CDLHT takes a hit as Q3 disappoints market

CDLHT takes a hit as Q3 disappoints market

CDL Hospitality Trusts (CDLHT) units took a hard knock on Tuesday after the group posted weaker- than-expected results for the third quarter.

The counter dived to an intraday low of $1.935 before closing the day at $1.94, down 13 cents or 6.3 per cent, after almost 14 million units changed hands.

The results, which the group posted before the start of market trading on Tuesday, showed that gross revenue dipped 0.8 per cent year-on-year to $36.15 million and net property income dropped 1.1 per cent to $33.61 million.

Income available for distribution eased 1.3 per cent y-on-y to about $29.2 million, of which $2.921 million will be retained for working capital, leaving $26.29 million to be paid to security holders.

DMG & Partners has downgraded its call on the counter to "neutral" given a weaker hospitality outlook, and lowered its target price for the stapled security to $2.

CDLHT said the weaker performance was the result of slightly lower revenue per available room (Rev- PAR) for its Singapore hotels as the Singapore economy and the hospitality sector came under the impact of weaker macroeconomic environment.

"The corporate market, particularly the meetings and conference business, was affected by the economic malaise," CDLHT said.

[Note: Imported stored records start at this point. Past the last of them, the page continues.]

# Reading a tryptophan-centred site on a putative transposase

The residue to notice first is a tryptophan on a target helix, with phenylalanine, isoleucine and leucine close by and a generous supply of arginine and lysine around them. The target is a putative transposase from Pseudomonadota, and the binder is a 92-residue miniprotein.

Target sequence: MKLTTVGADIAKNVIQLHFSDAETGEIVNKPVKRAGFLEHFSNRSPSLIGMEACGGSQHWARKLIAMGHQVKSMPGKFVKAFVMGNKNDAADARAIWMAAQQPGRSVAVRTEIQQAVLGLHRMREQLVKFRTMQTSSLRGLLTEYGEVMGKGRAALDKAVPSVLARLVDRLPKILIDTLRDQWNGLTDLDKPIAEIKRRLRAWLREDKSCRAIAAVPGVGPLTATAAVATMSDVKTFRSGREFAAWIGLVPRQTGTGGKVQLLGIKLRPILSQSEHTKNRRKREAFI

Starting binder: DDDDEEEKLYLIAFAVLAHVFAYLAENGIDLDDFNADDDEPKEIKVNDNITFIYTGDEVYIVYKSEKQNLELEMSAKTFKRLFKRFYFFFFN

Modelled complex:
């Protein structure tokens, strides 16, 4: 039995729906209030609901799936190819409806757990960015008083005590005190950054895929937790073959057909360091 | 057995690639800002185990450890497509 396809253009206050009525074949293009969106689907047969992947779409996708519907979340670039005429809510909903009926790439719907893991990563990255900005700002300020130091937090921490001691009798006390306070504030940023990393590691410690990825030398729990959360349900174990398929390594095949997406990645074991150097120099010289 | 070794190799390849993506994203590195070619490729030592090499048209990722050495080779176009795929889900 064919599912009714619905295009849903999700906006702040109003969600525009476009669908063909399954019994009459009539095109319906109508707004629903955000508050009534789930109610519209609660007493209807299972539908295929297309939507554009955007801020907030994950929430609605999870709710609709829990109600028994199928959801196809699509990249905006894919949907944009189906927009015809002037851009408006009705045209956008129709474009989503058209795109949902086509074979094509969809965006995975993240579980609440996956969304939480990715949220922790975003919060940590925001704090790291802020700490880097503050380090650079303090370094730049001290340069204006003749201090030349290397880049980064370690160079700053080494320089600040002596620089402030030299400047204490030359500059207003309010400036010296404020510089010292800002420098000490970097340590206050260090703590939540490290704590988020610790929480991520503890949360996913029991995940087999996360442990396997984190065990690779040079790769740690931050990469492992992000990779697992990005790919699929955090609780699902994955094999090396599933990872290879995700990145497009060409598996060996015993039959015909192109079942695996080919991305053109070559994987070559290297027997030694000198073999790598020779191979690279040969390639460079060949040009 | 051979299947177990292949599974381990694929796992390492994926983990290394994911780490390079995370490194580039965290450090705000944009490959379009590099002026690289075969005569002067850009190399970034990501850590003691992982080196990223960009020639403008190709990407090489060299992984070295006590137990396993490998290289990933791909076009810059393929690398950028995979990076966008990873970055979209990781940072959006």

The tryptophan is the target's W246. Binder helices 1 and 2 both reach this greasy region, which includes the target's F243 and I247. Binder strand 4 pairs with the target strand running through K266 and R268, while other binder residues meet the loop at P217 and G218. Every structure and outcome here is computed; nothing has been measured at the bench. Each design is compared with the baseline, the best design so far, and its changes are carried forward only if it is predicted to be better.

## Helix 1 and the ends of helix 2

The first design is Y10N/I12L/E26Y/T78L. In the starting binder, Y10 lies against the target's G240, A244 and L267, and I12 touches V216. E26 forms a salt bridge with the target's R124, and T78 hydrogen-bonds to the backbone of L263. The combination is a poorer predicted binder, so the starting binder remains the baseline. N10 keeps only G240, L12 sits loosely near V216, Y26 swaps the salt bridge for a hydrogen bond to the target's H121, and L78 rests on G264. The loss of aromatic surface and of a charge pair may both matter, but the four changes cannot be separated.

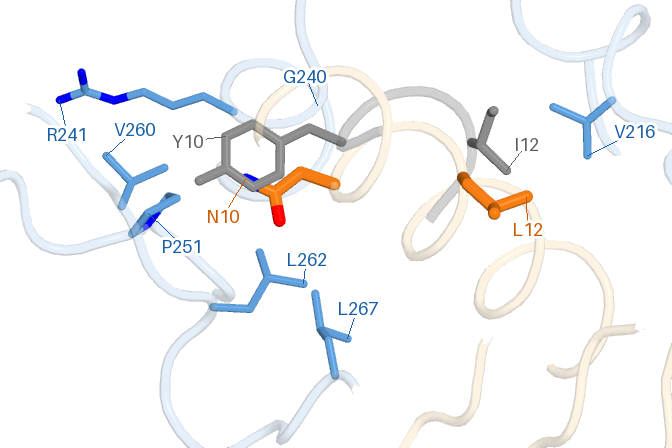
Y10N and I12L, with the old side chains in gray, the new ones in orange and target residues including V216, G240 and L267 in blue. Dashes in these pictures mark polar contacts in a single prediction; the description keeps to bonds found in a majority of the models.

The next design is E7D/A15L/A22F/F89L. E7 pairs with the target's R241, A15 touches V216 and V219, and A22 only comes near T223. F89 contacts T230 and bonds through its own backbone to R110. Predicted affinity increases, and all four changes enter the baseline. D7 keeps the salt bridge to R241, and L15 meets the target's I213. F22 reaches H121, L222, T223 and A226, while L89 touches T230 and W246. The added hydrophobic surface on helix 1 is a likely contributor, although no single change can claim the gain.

RevPAR for the group's Singapore hotels excluding Studio M Hotel (which was acquired on May 3, 2011) dipped 0.9 per cent y-on-y to $209 in Q3 2012, on the back of a 0.9 percentage point dip in average occupancy rate to 88.6 per cent.

The average daily room rate remained unchanged at $236. The slow business environment in Singapore has continued into this month.

The first 24 days of October showed an indicative one per cent y-on-y RevPAR growth for the Singapore hotels.

In Australia, where it has five hotels in Brisbane and Perth, the fixed rent contribution from the hotels dipped due to a translation loss arising from the weakening Australian dollar.

CDLHT's distribution per stapled security for Q3 2012 was 2.72 cents, down 1.8 per cent year-on-year.

The stapled group, which makes distributions semiannually, will pay security holders their distribution for Q3 along with that for Q4 in Q1 2013.

For the first nine months of 2012, distribution per stapled security rose 3.8 per cent y-on-y to 8.42 cents. Distribution per stapled security for Q3 2012 and for the first nine months of 2012 translate into annualised distribution yields of 5.6 per cent and 5.8 per cent respectively based on CDLHT's closing price of $1.94 yesterday.

CDLHT's net asset value per stapled security dipped to $1.57 at end-Sept 2012 from $1.60 at end-Dec 2011.

The Q3 and nine-month distribution figures reflect payout ratios of 90 per cent as CDLHT is retaining 10 per cent of income available for distribution as working capital.

Vincent Yeo, CEO of M&C Reit Management Limited, the manager of CDLHT, said the stapled group is "actively sourcing for acquisition opportunities in the hospitality sector in the next 12 months". The group is equipped for expansion, with low gearing of 25.5 per cent at end-Q3, though this was up slightly from 25.2 per cent at end-Q2.

The group's portfolio covers 12 hotels totalling 4,307 hotel rooms - comprising six hotels in Singapore and one in Auckland besides the five Australian properties. It also owns Orchard Hotel Shopping Arcade.

Looking ahead, Mr Yeo said: "Whilst the weak global economy has a dampening effect on Singapore's hospitality market in the near term, the vibrancy of Singapore's tourism market should help to maintain its long term appeal as an attractive travel destination."